▸ **Your goal**: From the line with "acid at each" through the line with "Every structure and", repeat the entries verbatim, both end lines included, and add nothing.

▸ **Data provided**:

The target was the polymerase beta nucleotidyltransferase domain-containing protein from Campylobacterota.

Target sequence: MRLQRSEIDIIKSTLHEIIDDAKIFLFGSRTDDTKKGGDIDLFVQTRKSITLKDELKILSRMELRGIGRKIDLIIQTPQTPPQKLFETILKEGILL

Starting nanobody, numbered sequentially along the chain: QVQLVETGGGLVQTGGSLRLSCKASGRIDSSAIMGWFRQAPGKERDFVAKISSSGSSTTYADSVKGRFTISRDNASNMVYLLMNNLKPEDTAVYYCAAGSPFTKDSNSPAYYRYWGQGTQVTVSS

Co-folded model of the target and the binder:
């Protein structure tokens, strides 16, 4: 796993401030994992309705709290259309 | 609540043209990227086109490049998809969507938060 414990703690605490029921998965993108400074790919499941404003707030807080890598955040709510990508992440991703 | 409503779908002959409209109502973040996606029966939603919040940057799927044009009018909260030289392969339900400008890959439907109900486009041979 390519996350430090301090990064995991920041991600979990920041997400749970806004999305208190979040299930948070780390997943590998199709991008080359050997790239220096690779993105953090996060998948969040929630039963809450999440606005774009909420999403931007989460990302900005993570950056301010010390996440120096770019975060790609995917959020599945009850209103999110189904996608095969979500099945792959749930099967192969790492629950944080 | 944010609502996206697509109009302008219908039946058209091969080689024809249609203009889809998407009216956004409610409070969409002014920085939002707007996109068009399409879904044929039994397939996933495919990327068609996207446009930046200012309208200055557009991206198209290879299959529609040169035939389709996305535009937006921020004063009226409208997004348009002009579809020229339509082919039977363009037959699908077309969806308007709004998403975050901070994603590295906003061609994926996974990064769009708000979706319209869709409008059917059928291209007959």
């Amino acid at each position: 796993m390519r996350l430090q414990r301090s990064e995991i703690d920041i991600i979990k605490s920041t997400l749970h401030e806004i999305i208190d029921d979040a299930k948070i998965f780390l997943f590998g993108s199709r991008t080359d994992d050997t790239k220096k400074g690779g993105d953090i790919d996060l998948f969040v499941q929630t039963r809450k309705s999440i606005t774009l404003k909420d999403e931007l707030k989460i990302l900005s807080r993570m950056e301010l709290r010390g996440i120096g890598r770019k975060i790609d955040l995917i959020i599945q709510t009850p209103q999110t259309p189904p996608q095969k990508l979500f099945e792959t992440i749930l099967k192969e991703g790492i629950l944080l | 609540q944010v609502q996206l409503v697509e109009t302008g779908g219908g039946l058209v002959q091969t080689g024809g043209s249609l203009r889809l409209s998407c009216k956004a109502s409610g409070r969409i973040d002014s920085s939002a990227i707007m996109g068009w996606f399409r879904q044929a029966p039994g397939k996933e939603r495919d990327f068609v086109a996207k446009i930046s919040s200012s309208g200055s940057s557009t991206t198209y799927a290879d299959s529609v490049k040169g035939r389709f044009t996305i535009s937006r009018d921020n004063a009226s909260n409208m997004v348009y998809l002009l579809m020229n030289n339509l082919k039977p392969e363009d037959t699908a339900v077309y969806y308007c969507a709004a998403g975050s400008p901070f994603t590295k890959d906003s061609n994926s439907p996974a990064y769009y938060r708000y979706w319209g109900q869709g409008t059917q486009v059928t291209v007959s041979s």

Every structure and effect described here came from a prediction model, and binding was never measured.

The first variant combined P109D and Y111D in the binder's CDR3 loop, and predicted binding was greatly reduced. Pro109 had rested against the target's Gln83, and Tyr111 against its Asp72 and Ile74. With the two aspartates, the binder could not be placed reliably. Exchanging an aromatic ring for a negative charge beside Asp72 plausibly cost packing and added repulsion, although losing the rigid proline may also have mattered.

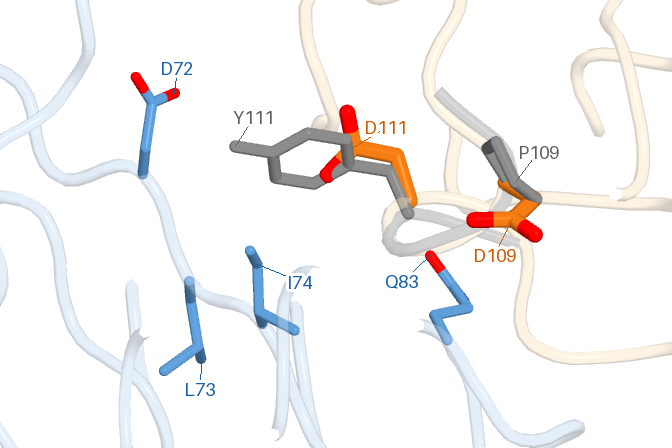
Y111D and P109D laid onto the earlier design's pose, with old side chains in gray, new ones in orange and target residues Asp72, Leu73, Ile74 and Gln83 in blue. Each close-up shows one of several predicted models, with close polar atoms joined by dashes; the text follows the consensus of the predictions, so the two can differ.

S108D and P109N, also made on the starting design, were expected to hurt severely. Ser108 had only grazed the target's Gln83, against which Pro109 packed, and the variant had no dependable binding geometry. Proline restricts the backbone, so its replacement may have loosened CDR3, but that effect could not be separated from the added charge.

▸ **Response below**:
């Amino acid at each position: 796993m390519r996350l430090q414990r301090s990064e995991i703690d920041i991600i979990k605490s920041t997400l749970h401030e806004i999305i208190d029921d979040a299930k948070i998965f780390l997943f590998g993108s199709r991008t080359d994992d050997t790239k220096k400074g690779g993105d953090i790919d996060l998948f969040v499941q929630t039963r809450k309705s999440i606005t774009l404003k909420d999403e931007l707030k989460i990302l900005s807080r993570m950056e301010l709290r010390g996440i120096g890598r770019k975060i790609d955040l995917i959020i599945q709510t009850p209103q999110t259309p189904p996608q095969k990508l979500f099945e792959t992440i749930l099967k192969e991703g790492i629950l944080l | 609540q944010v609502q996206l409503v697509e109009t302008g779908g219908g039946l058209v002959q091969t080689g024809g043209s249609l203009r889809l409209s998407c009216k956004a109502s409610g409070r969409i973040d002014s920085s939002a990227i707007m996109g068009w996606f399409r879904q044929a029966p039994g397939k996933e939603r495919d990327f068609v086109a996207k446009i930046s919040s200012s309208g200055s940057s557009t991206t198209y799927a290879d299959s529609v490049k040169g035939r389709f044009t996305i535009s937006r009018d921020n004063a009226s909260n409208m997004v348009y998809l002009l579809m020229n030289n339509l082919k039977p392969e363009d037959t699908a339900v077309y969806y308007c969507a709004a998403g975050s400008p901070f994603t590295k890959d906003s061609n994926s439907p996974a990064y769009y938060r708000y979706w319209g109900q869709g409008t059917q486009v059928t291209v007959s041979s």

Every structure and effect described here came from a prediction model, and binding was never measured.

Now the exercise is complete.